Solahudin mengatakan pekan lalu Jemaah Islamiyah bertemu dengan Kementerian Agama Indonesia untuk mengubah kurikulum di pesantren-pesantren yang dikelola kelompok tersebut.

Namun, ia mengatakan mungkin ada anggota Jemaah Islamiyah yang menolak pembubarannya.

Serangan yang dikaitkan dengan Jemaah Islamiyah selama beberapa dekade lalu, termasuk serangan bom Bali, umumnya dilakukan oleh kelompok sempalan organisasi tersebut, bukan atas perintah langsung dari pimpinannya, kata Profesor Barton.

"Jika pengeboman dalam dua dekade terakhir merupakan hasil kerja kelompok sempalan, apa yang bisa menghentikan kelompok sempalan baru untuk melakukan pengeboman?" katanya.

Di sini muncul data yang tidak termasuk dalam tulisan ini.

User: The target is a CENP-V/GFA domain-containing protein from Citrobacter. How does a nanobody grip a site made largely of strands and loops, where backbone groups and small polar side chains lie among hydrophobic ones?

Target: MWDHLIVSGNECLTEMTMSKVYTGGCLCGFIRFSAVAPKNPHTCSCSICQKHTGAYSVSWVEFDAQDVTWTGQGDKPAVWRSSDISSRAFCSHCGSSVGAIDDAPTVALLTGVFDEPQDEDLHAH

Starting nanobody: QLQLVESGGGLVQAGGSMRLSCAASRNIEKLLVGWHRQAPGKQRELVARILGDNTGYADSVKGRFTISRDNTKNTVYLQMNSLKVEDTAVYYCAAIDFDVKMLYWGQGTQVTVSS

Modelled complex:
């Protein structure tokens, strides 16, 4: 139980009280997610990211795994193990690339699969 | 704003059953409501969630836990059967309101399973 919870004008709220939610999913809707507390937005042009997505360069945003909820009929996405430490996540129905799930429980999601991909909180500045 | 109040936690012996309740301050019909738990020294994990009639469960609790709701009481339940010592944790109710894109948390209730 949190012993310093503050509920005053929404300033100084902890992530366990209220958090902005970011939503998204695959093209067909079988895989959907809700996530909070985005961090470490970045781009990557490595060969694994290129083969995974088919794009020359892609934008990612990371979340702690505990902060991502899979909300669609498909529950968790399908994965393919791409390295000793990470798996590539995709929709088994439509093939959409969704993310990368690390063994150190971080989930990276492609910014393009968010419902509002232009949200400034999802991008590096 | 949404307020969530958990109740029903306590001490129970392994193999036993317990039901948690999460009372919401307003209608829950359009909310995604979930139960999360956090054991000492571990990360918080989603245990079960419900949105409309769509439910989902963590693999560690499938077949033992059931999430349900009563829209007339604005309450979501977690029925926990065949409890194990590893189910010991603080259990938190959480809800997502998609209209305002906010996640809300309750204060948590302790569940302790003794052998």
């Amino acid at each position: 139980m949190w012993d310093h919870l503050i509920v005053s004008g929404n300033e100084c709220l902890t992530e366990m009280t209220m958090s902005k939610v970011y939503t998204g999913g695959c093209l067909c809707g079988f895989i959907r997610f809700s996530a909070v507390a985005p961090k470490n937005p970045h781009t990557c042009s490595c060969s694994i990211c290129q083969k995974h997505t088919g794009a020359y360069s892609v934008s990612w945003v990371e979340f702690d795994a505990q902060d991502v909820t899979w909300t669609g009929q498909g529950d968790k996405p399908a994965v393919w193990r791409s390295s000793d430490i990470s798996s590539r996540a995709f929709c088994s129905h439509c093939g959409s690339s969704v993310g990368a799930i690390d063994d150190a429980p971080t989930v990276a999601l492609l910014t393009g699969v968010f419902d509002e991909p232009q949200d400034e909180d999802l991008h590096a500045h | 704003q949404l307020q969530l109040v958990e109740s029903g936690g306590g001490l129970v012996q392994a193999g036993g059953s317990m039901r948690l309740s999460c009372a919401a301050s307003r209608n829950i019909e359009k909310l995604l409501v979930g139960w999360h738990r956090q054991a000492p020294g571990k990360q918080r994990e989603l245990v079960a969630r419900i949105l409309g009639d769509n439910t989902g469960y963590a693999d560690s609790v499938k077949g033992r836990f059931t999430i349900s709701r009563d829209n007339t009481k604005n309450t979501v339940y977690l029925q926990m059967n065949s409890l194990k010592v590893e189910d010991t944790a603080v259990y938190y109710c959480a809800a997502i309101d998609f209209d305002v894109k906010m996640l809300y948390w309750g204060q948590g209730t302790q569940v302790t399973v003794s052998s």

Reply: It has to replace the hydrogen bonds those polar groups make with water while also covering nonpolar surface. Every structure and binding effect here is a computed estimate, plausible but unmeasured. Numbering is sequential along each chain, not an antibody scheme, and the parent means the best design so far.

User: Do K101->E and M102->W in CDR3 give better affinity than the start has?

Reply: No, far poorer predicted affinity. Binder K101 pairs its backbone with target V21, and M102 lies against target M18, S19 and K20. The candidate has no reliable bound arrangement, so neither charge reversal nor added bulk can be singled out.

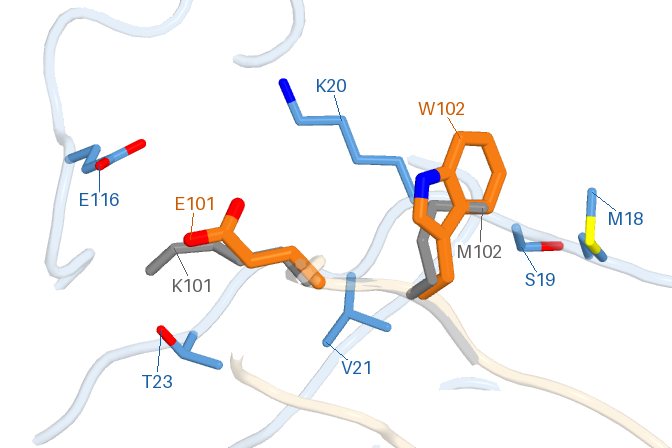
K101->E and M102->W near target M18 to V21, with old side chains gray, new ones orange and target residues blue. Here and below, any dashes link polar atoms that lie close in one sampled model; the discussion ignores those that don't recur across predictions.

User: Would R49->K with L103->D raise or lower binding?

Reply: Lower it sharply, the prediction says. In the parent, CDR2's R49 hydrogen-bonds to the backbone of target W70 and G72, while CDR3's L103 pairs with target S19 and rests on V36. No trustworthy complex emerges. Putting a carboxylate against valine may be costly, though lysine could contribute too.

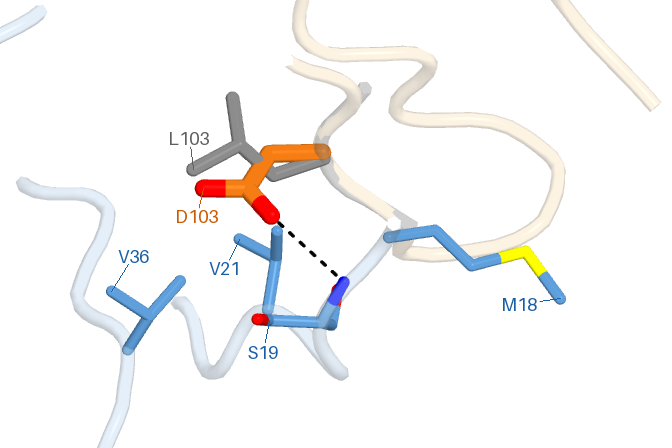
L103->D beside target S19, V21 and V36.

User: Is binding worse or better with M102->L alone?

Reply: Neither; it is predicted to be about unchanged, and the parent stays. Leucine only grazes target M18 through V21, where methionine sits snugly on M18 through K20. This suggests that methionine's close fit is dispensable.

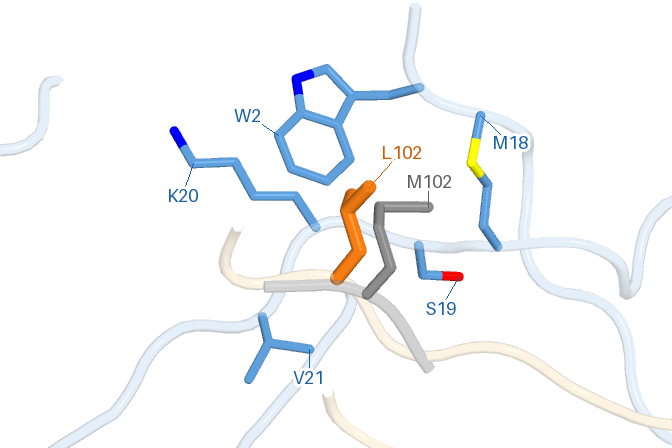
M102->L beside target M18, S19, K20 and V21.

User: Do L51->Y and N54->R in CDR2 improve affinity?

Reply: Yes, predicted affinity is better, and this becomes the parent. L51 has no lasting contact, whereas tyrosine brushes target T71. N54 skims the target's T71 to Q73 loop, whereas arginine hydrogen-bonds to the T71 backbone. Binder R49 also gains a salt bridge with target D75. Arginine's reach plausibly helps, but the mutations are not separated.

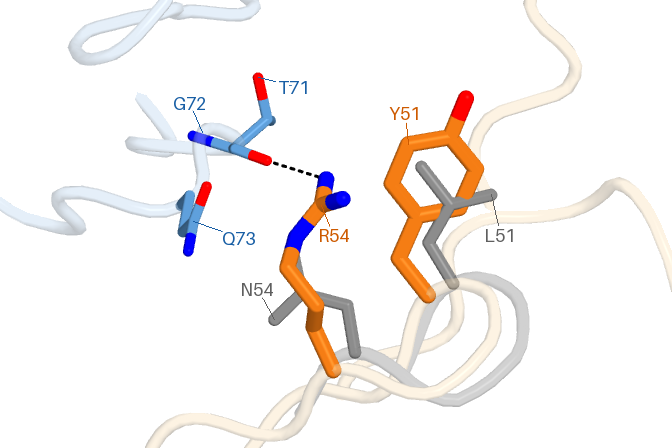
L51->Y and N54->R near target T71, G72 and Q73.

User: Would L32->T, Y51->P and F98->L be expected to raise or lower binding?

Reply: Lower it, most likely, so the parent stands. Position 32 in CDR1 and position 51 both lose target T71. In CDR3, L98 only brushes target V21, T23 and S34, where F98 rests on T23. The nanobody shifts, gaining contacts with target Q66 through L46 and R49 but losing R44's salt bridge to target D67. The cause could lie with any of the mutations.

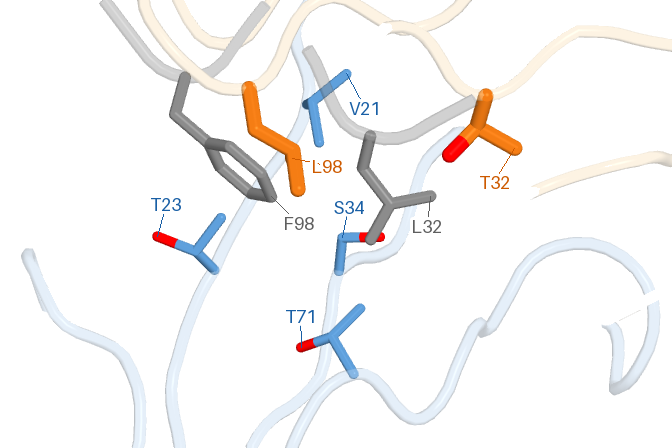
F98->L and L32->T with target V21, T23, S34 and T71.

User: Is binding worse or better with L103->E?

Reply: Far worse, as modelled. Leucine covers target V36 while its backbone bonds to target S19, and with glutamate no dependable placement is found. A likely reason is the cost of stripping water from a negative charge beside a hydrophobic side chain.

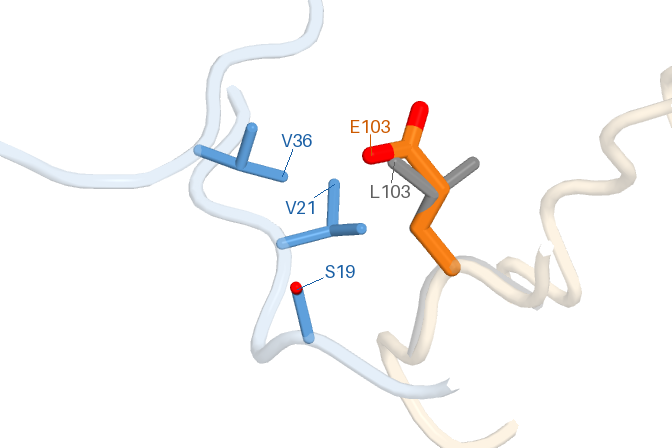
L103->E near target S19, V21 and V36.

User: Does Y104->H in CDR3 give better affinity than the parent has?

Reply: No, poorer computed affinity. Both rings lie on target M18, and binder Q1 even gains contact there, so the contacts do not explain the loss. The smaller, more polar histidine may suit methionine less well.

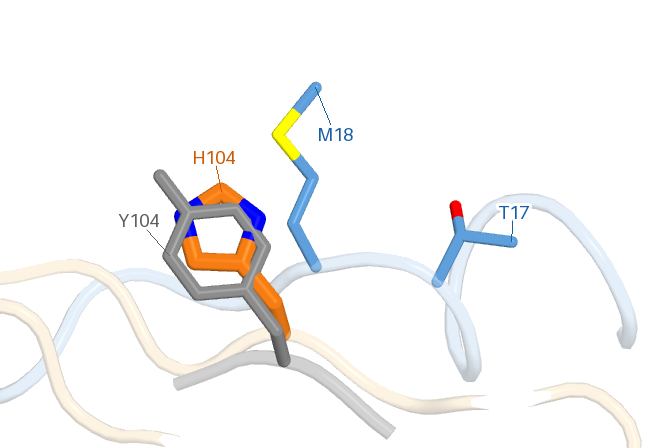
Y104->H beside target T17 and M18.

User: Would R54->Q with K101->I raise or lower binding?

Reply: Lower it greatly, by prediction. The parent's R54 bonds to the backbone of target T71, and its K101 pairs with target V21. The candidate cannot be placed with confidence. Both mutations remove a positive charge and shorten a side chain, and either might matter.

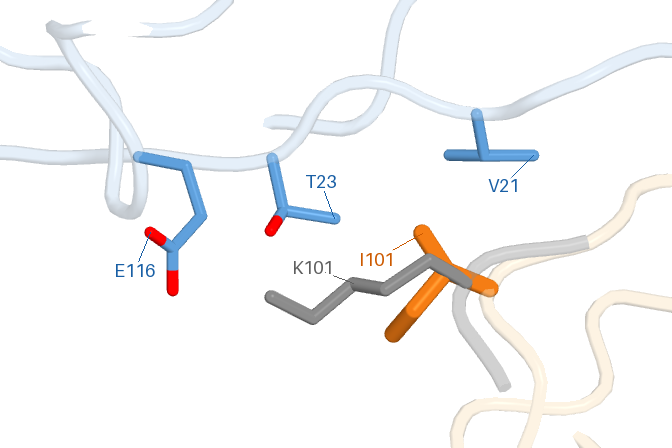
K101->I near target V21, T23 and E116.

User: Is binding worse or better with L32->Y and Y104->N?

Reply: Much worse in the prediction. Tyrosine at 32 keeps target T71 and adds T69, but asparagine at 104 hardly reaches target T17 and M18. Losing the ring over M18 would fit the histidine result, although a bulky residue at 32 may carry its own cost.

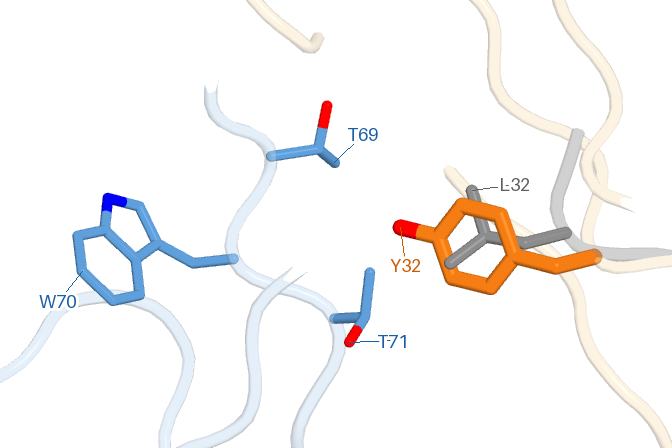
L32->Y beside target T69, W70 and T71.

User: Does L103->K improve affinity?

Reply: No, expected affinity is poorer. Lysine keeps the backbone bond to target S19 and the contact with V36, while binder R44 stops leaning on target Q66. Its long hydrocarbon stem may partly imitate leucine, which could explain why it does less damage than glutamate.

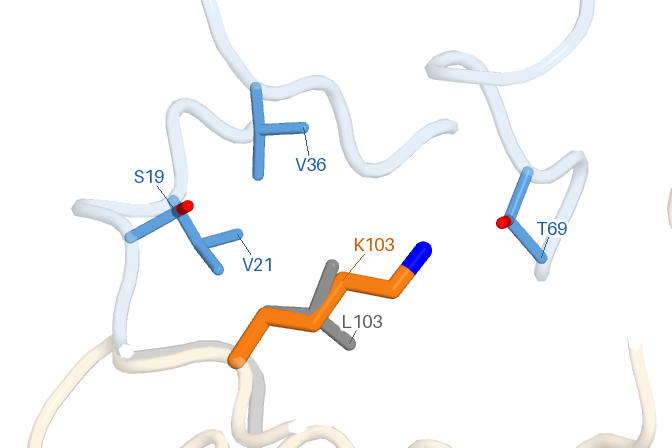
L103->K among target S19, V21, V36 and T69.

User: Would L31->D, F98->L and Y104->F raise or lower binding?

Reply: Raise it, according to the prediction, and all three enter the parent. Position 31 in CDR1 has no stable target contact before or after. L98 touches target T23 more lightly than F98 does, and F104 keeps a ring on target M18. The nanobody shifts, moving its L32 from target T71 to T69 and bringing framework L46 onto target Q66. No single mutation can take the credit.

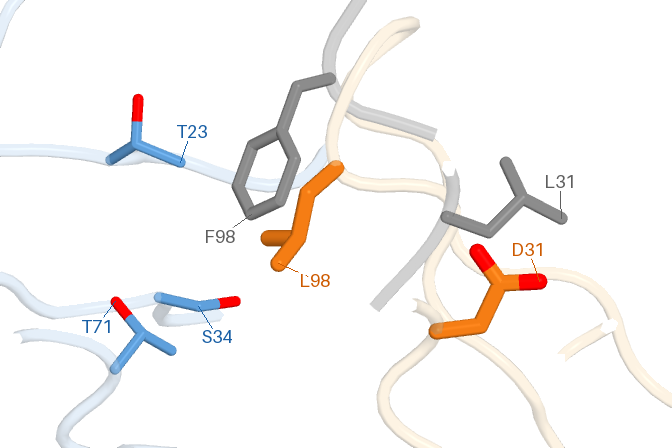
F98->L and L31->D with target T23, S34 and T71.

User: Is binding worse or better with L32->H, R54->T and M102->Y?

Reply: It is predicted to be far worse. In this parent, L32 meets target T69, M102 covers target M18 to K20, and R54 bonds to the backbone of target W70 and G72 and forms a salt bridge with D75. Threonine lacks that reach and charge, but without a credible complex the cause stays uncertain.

"Jawabannya: tidak ada."Bayang-bayang kelompok Islamic State

Selama lebih dari satu dekade, kelompok-kelompok yang berafiliasi dengan Islamic State (ISIS) sudah mengaburkan Jemaah Islamiyah sebagai ancaman terorisme terbesar di Asia Tenggara.

"Contoh utama adalah kelompok Daulah Islamiyah-Maute, yang bertanggung jawab atas ledakan mematikan selama Misa Katolik di Mindanao," kata Munira Mustaffa dari Chasseur Group.

"Namun, kelompok-kelompok ini juga menghadapi kemunduran, sebagian besar karena upaya gabungan yang efektif dari kepolisian, operasi militer, dan kemitraan keamanan regional." 

Sidney Jones setuju, ia menjelaskan jika ancaman mereka "jauh lebih lemah daripada satu dekade lalu".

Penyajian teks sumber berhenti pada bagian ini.